(Directions): The full set of entries is to be printed exactly, with pictures excluded.

(Material shown):
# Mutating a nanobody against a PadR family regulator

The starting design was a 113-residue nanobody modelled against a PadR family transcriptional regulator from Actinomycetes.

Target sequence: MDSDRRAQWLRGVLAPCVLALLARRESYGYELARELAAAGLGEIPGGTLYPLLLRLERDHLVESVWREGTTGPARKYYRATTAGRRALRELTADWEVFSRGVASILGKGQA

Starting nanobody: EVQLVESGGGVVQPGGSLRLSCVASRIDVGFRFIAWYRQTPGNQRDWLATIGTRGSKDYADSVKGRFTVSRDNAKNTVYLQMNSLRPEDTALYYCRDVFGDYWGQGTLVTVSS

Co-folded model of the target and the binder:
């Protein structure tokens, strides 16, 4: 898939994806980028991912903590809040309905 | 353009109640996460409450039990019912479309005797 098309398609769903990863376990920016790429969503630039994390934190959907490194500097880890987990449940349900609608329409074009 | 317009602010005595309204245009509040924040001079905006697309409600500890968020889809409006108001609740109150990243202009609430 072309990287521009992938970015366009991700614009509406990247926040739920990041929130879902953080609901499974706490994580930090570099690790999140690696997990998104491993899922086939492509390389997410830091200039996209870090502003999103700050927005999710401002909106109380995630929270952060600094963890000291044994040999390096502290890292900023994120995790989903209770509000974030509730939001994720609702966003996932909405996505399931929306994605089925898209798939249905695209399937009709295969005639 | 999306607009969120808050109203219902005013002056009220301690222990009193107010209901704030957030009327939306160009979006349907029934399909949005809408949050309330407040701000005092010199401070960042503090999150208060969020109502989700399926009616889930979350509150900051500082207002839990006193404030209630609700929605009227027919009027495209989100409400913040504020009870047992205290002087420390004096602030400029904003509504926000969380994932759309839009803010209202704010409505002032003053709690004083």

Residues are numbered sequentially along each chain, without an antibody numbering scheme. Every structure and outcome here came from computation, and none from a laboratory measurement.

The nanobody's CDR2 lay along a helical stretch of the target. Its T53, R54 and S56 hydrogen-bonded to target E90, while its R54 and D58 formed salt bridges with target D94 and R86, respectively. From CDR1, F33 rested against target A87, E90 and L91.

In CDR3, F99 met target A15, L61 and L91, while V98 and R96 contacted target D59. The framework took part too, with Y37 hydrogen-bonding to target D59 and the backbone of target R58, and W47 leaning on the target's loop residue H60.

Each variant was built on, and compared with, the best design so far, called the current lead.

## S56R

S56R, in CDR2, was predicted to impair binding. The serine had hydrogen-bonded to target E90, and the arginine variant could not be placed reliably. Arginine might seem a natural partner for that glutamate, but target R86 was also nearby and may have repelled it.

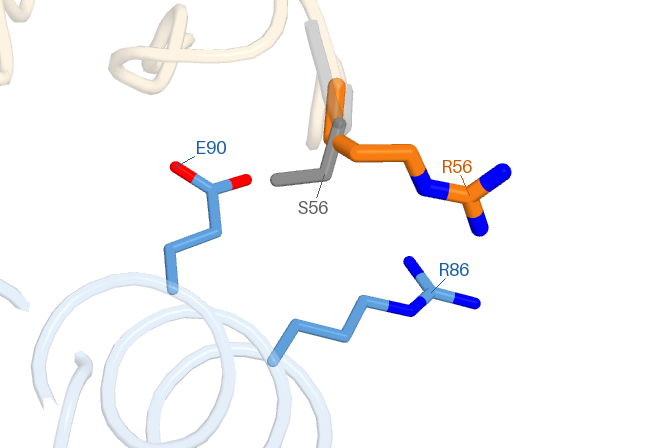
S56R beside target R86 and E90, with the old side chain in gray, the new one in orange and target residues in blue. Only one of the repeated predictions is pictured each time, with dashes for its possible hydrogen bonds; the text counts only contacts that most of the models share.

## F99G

(Result of the task):
# Mutating a nanobody against a PadR family regulator

The starting design was a 113-residue nanobody modelled against a PadR family transcriptional regulator from Actinomycetes.

Target sequence: MDSDRRAQWLRGVLAPCVLALLARRESYGYELARELAAAGLGEIPGGTLYPLLLRLERDHLVESVWREGTTGPARKYYRATTAGRRALRELTADWEVFSRGVASILGKGQA

Starting nanobody: EVQLVESGGGVVQPGGSLRLSCVASRIDVGFRFIAWYRQTPGNQRDWLATIGTRGSKDYADSVKGRFTVSRDNAKNTVYLQMNSLRPEDTALYYCRDVFGDYWGQGTLVTVSS

Co-folded model of the target and the binder:
């Protein structure tokens, strides 16, 4: 898939994806980028991912903590809040309905 | 353009109640996460409450039990019912479309005797 098309398609769903990863376990920016790429969503630039994390934190959907490194500097880890987990449940349900609608329409074009 | 317009602010005595309204245009509040924040001079905006697309409600500890968020889809409006108001609740109150990243202009609430 072309990287521009992938970015366009991700614009509406990247926040739920990041929130879902953080609901499974706490994580930090570099690790999140690696997990998104491993899922086939492509390389997410830091200039996209870090502003999103700050927005999710401002909106109380995630929270952060600094963890000291044994040999390096502290890292900023994120995790989903209770509000974030509730939001994720609702966003996932909405996505399931929306994605089925898209798939249905695209399937009709295969005639 | 999306607009969120808050109203219902005013002056009220301690222990009193107010209901704030957030009327939306160009979006349907029934399909949005809408949050309330407040701000005092010199401070960042503090999150208060969020109502989700399926009616889930979350509150900051500082207002839990006193404030209630609700929605009227027919009027495209989100409400913040504020009870047992205290002087420390004096602030400029904003509504926000969380994932759309839009803010209202704010409505002032003053709690004083």

Residues are numbered sequentially along each chain, without an antibody numbering scheme. Every structure and outcome here came from computation, and none from a laboratory measurement.

The nanobody's CDR2 lay along a helical stretch of the target. Its T53, R54 and S56 hydrogen-bonded to target E90, while its R54 and D58 formed salt bridges with target D94 and R86, respectively. From CDR1, F33 rested against target A87, E90 and L91.

In CDR3, F99 met target A15, L61 and L91, while V98 and R96 contacted target D59. The framework took part too, with Y37 hydrogen-bonding to target D59 and the backbone of target R58, and W47 leaning on the target's loop residue H60.

Each variant was built on, and compared with, the best design so far, called the current lead.

## S56R

S56R, in CDR2, was predicted to impair binding. The serine had hydrogen-bonded to target E90, and the arginine variant could not be placed reliably. Arginine might seem a natural partner for that glutamate, but target R86 was also nearby and may have repelled it.

S56R beside target R86 and E90, with the old side chain in gray, the new one in orange and target residues in blue. Only one of the repeated predictions is pictured each time, with dashes for its possible hydrogen bonds; the text counts only contacts that most of the models share.

## F99G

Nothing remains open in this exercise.